Пропретор вздохнул, поставил бокал на стол и кивнул.
– Да, бывало, – признался он. – Но не насторожило ли Цезаря упоминание о Сулле во время разъяснения боевой задачи? Убежден, он что-то почувствовал. Он молод и не участвовал в боях, но отлично понимает, когда с ним ведут себя честно, а когда…
Минуций нашел подходящее слово, но не решился его произнести.
– Злоумышляют против него, – подытожил Лукулл. – Вещи нужно называть своими именами, хотя Сулла предпочел бы назвать это «казнью». Я был готов к тому, что упоминание о нашем прославленном вожде может насторожить Цезаря, но такова просьба Суллы.
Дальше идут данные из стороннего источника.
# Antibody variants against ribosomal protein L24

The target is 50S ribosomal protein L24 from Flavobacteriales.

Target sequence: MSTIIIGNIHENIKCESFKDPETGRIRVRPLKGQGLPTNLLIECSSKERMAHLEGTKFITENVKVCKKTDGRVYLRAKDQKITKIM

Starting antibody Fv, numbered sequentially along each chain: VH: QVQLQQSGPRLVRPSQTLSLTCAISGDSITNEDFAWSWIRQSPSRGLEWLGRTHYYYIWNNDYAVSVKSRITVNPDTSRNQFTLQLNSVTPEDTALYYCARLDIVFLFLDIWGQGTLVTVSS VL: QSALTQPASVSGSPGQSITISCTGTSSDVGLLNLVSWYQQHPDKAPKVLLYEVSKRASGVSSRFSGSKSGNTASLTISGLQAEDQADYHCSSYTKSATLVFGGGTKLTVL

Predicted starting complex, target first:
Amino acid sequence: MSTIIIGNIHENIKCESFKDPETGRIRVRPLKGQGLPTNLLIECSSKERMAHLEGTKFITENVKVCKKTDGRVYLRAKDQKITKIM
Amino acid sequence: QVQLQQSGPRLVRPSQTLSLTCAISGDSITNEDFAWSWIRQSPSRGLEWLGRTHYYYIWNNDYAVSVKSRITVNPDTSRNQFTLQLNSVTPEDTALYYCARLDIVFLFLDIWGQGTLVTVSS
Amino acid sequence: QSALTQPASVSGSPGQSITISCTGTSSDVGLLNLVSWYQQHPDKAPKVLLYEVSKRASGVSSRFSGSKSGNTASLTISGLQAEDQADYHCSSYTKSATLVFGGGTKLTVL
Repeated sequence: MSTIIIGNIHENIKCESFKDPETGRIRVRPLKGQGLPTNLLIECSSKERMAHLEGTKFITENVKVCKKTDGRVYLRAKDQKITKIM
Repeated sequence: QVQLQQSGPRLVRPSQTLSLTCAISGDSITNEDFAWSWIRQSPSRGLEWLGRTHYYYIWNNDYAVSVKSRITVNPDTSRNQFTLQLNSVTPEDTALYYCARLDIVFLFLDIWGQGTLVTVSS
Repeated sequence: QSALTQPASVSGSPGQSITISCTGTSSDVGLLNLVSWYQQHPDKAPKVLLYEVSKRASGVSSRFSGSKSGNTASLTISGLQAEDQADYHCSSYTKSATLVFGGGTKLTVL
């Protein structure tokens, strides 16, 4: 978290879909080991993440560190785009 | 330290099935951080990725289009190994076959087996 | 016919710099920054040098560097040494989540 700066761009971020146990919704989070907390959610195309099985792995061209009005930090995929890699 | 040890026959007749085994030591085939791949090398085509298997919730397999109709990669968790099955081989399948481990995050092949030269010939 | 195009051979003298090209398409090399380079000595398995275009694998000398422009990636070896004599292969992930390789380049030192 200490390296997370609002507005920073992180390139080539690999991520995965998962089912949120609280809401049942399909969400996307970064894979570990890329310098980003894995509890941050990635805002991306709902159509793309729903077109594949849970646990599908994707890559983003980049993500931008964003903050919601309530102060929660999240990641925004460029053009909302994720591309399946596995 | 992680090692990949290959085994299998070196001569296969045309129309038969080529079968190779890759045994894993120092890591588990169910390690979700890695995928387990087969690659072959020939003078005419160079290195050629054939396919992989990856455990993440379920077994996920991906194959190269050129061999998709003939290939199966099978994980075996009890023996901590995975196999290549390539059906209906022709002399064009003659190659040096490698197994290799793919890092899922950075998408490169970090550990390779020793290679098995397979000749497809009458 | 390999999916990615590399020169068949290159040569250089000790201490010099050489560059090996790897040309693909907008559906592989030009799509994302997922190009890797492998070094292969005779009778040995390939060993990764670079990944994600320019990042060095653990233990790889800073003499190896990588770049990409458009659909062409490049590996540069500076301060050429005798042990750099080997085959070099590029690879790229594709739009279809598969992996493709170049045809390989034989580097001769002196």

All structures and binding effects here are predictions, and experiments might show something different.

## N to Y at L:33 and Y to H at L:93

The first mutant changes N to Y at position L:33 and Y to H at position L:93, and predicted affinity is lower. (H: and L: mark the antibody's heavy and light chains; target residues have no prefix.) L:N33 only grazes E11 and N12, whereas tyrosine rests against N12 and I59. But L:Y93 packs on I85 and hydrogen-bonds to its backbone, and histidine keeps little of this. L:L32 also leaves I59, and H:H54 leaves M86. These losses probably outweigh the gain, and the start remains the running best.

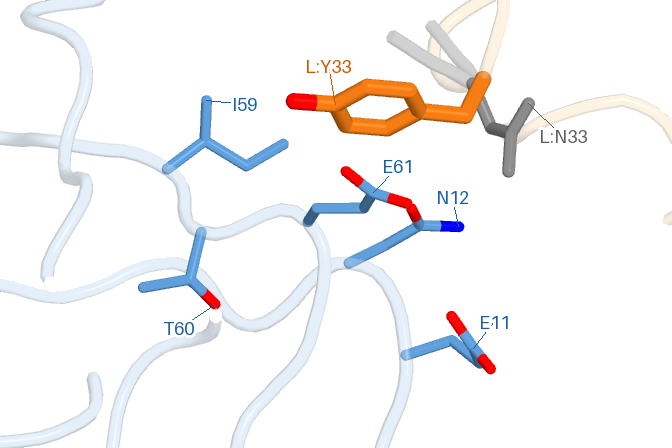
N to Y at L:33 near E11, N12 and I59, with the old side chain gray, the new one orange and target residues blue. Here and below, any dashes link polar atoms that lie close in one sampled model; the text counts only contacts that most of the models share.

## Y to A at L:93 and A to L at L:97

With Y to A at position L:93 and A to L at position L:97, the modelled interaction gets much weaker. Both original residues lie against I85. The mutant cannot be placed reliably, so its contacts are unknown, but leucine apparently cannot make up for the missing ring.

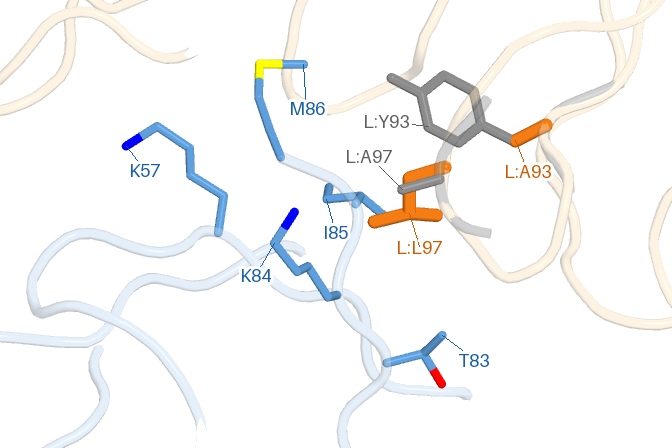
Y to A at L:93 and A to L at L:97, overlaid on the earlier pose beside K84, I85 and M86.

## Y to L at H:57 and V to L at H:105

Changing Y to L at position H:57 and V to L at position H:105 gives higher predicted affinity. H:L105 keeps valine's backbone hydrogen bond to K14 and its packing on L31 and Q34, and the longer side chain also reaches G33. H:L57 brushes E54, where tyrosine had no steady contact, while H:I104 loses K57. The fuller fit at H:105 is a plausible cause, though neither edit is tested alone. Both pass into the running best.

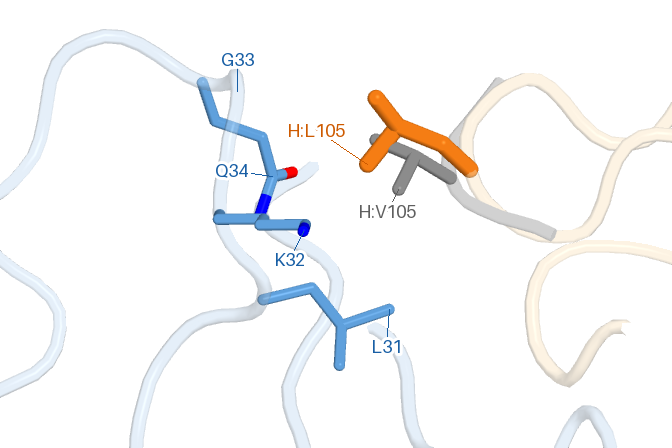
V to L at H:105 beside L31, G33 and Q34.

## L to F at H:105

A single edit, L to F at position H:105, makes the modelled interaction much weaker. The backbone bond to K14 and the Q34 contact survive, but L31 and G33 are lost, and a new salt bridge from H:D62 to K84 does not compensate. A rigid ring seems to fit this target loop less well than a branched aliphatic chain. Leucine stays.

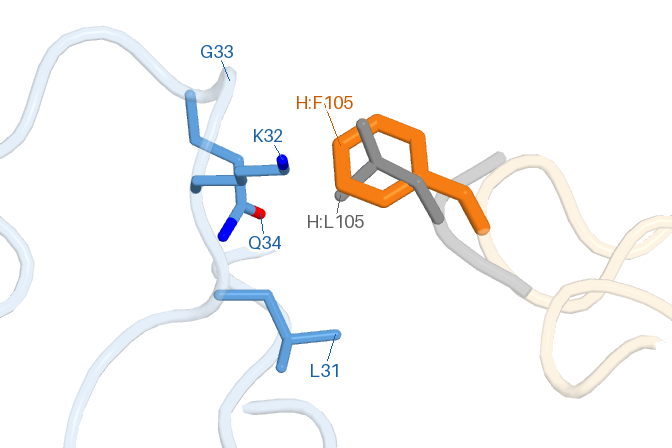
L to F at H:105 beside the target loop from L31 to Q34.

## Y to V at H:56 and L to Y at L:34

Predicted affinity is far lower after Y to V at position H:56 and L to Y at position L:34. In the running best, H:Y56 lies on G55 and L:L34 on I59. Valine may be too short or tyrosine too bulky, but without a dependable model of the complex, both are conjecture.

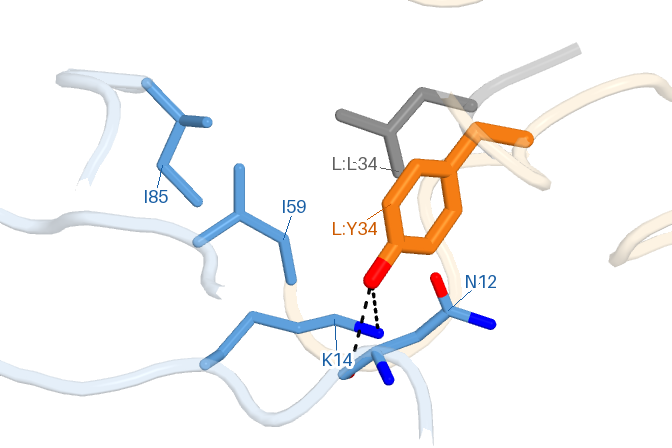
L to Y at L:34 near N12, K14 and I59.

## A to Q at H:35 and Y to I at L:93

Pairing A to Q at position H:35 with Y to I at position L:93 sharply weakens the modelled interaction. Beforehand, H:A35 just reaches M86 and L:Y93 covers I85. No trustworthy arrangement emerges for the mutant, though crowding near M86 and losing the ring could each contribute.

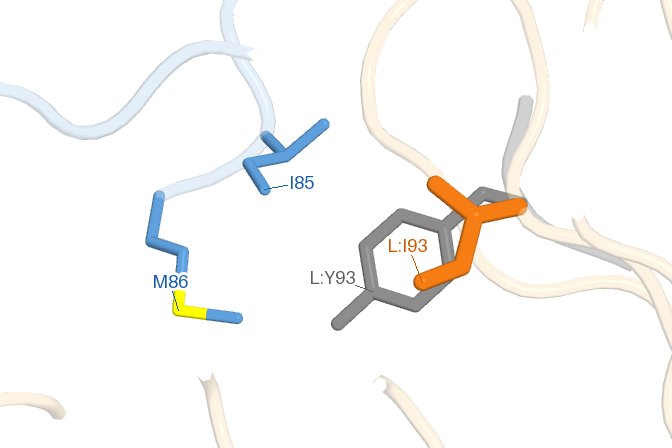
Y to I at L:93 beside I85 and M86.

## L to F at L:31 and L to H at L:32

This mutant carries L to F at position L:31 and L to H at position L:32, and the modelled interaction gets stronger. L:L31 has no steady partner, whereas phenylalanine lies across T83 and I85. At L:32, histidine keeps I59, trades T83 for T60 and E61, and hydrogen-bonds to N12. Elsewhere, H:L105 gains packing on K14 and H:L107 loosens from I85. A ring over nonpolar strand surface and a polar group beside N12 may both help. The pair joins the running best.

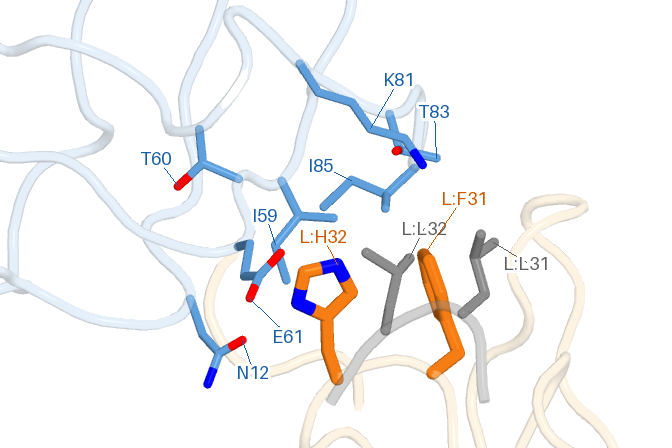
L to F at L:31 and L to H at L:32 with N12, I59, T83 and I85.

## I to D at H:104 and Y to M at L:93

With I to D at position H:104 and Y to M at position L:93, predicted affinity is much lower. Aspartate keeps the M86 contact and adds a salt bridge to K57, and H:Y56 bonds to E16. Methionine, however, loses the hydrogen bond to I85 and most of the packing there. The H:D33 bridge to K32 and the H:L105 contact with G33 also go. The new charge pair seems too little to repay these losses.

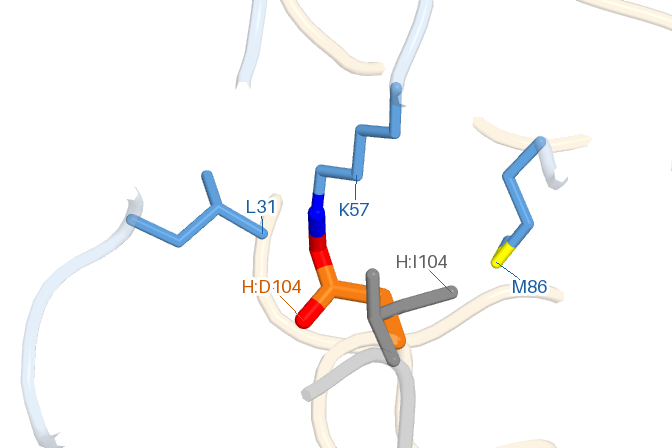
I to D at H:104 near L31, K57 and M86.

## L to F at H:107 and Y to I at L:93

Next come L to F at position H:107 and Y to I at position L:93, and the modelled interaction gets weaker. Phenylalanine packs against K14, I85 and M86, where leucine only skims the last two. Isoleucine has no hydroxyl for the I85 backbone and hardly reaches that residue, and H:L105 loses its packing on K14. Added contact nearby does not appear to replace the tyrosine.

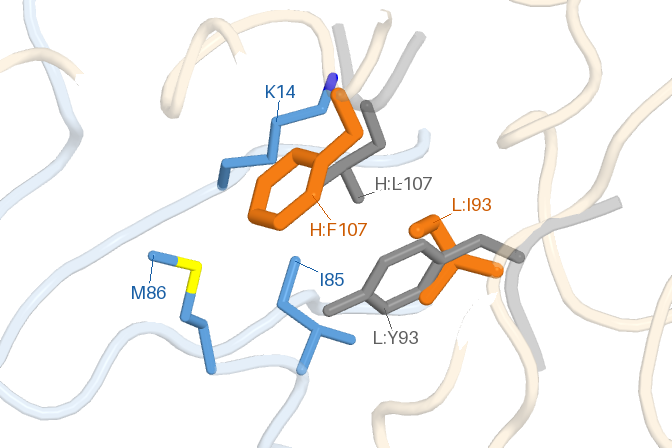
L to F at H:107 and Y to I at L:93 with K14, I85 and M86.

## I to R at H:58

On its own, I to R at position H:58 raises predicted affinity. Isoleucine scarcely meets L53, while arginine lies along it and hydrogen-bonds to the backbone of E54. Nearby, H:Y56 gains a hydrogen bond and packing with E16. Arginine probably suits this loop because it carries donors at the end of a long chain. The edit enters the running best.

Он желает, чтобы Цезарь оказался в окружении врага и понял, что угодил в ловушку, как дитя, как глупец, хуже того, как простак, и, будучи на пороге смерти, истекая кровью, наконец-то осознал, что все это подстроил он, Луций Корнелий Сулла.
– Но, ради всех богов, разве Цезарь не мог догадаться обо всем сразу и отказаться от задачи?
– Здравая мысль, – согласился Лукулл. – Но Цезарь не может не подчиниться: изложенный мной замысел – это приказ, который я отдал, а ты одобрил, приказ его начальства. Наверняка он что-то предчувствует, но не понимает задуманного нами, поскольку уверен, что мы не станем рисковать пятьюстами легионерами только для того, чтобы устранить его. У Цезаря благородная душа, а благородный человек не понимает, что враг способен на поступок, который трудно оправдать с точки зрения нравственности, лишь для того, чтобы покончить с ним. Но для Суллы, для меня и, надеюсь, для тебя тоже цель оправдывает средства. Честно говоря, ничто не наводит меня на мысль, что этот молодой племянник Мария в будущем станет грозным врагом, но мысль о нем не дает покоя Сулле, и я не рискну препятствовать исполнению одного из самых заветных желаний Суллы. Он желает смерти Цезаря, и Цезарь завтра умрет. А теперь давай выпьем еще вина, затем прикажи легионерам быстро свернуть лагерь и начать погрузку на корабли. Пришло время послать защитникам Митилены сообщение о том, что мы, римляне, завтра на рассвете снимаем осаду. Разумеется, это не более чем притворство.
Минуций Терм опрокинул свой кубок, дабы никто не усомнился в его верности Сулле. Лукулл пил, заглушая мысль о том, что скоро они пожертвуют пятьюстами легионерами ради уничтожения одного-единственного человека, неугодного Сулле. В тот вечер Лукулл изрядно опьянел: его терзали угрызения совести, и он готов был утопить их в вине, лишь бы выполнить проклятые приказы Суллы.